Edouard Du Breuil dio vida a la idea de “Dans Le Noir?” (¿En la oscuridad?) en los años 80, tras acudir a una cena organizada por la asociación Blinde Kuh (vaca ciega) en Suiza. Un evento destinado a familiares de personas invidentes con el objetivo de entender mejor el mundo en el que viven. El grupo inversionista ETHIK, liderado por Du Breuil, abrió su primer restaurante en 2004 en París. Desde esa fecha, se han abierto otras franquicias en Londres, Nairobi, San Petersburgo y Barcelona.

La decoración clásica y moderna del local, situado en Barcelona y abierto en 2009, no pasa desapercibida entre los paseantes. La luz tenue del recibidor permite a los comensales adaptarse progresivamente a la completa oscuridad con la que se encontrarán en el comedor. Por este motivo, frente a la barra y a mano izquierda, se encuentran unas taquillas para que los clientes depositen sus aparatos electrónicos, y así evitar que un rayo de luz estropee la experiencia de cenar completamente a oscuras. La puntualidad es primordial ya que el acceso a la sala tiene lugar en grupo.

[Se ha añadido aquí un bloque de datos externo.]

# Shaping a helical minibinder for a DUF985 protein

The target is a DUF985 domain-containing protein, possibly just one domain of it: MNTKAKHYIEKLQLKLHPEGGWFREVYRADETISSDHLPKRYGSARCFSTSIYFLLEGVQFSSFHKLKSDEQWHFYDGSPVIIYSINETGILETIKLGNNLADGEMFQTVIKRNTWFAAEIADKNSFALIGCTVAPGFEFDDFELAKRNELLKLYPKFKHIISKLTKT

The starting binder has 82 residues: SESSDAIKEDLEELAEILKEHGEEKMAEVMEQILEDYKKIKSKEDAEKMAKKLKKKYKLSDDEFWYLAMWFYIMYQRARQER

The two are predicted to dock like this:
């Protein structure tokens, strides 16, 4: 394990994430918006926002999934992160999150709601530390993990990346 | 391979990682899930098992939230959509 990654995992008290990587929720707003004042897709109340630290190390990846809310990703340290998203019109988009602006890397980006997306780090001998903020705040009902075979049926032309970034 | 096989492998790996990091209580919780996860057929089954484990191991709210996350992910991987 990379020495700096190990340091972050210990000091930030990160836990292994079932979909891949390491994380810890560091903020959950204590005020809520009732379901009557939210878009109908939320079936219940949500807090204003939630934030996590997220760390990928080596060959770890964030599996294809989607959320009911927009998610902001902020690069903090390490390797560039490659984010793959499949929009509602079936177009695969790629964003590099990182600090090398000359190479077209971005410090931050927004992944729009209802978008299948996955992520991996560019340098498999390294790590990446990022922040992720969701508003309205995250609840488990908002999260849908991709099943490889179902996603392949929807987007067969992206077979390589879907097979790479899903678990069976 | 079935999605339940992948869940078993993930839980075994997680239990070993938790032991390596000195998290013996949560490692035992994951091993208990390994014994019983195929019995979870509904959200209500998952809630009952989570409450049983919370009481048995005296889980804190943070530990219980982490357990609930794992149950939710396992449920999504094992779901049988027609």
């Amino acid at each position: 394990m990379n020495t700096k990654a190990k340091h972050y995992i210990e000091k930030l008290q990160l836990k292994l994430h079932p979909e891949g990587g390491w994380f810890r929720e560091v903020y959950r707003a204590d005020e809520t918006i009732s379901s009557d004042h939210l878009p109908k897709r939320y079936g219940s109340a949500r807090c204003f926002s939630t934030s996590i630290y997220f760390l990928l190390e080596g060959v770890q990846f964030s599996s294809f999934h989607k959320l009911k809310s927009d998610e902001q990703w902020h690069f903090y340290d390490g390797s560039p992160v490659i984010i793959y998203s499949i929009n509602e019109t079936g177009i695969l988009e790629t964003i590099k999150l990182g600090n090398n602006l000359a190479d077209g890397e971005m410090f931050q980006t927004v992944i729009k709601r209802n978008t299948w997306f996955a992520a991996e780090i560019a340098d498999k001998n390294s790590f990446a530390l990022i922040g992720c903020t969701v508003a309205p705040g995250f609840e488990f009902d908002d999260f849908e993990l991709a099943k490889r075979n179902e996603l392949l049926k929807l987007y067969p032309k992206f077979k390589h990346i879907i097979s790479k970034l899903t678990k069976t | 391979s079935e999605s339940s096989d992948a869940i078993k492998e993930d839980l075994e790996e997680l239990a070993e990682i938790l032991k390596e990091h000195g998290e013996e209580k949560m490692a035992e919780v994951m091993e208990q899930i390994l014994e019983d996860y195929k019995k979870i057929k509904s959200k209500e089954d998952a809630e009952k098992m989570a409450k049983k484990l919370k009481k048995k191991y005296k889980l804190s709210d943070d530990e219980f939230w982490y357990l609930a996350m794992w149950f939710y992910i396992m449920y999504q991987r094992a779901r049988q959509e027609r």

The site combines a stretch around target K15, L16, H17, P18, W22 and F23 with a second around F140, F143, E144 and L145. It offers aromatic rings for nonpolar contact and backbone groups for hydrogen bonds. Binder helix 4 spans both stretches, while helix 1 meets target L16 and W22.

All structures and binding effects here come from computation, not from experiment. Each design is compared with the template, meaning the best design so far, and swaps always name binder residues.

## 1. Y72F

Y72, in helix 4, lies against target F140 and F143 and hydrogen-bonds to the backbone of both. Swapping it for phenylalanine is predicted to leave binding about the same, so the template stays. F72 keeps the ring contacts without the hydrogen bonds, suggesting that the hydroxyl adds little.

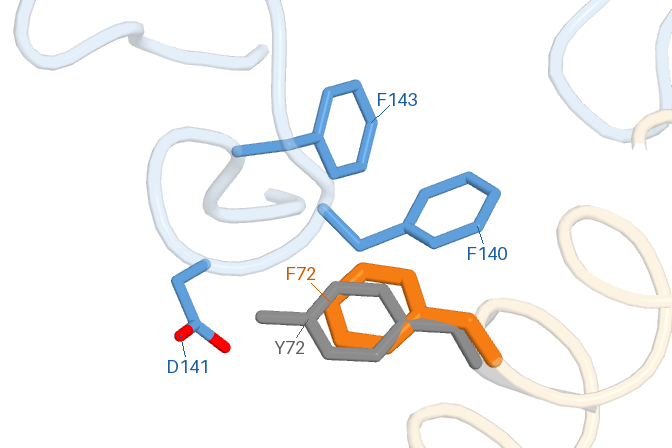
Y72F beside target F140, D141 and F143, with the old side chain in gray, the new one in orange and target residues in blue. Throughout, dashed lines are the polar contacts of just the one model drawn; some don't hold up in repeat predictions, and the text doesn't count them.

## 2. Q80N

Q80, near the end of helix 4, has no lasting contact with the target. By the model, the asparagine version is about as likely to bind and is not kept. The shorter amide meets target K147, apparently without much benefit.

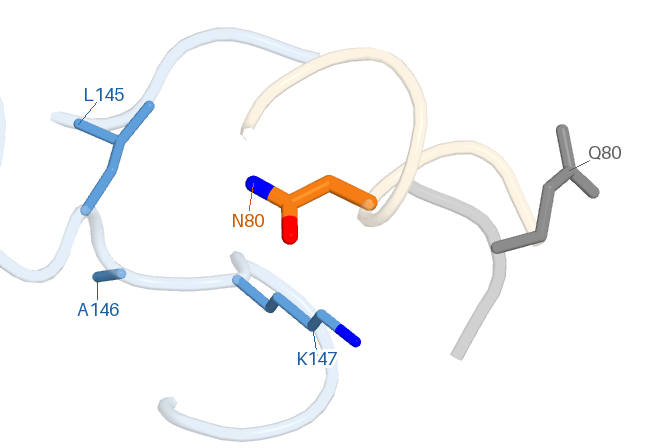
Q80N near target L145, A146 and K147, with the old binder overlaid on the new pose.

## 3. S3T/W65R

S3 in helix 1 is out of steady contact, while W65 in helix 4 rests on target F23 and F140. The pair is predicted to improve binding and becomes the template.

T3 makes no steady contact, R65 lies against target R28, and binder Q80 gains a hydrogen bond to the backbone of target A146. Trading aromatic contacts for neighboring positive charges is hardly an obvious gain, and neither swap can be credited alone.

El restaurante cuenta con un espacio de espera en el que dos amigas, sentadas en un sofá, toman una copa de vino blanco mientras esperan a que lleguen los comensales del primer turno. Entre risas se preguntan cómo será la experiencia y si serán capaces de utilizar los cubiertos sin mancharse. De pronto, una mujer de cabello rizado se acerca a ellas y anuncia con una dulce voz: “Señoras, acompáñenme por favor”. El reloj marca las nueve. Se empieza a formar una fila entre los presentes, a los que se les pide que especifiquen los alimentos a los que son alérgicos, mientras tocan el hombro derecho de la persona que tienen delante para así ser guiados hasta el interior. Una vez dentro, la camarera ayuda a los clientes a tomar asiento en las largas mesas que llenan el lugar. Cada uno tendrá que adivinar los platos que componen el menú y que desafían su sentido del gusto.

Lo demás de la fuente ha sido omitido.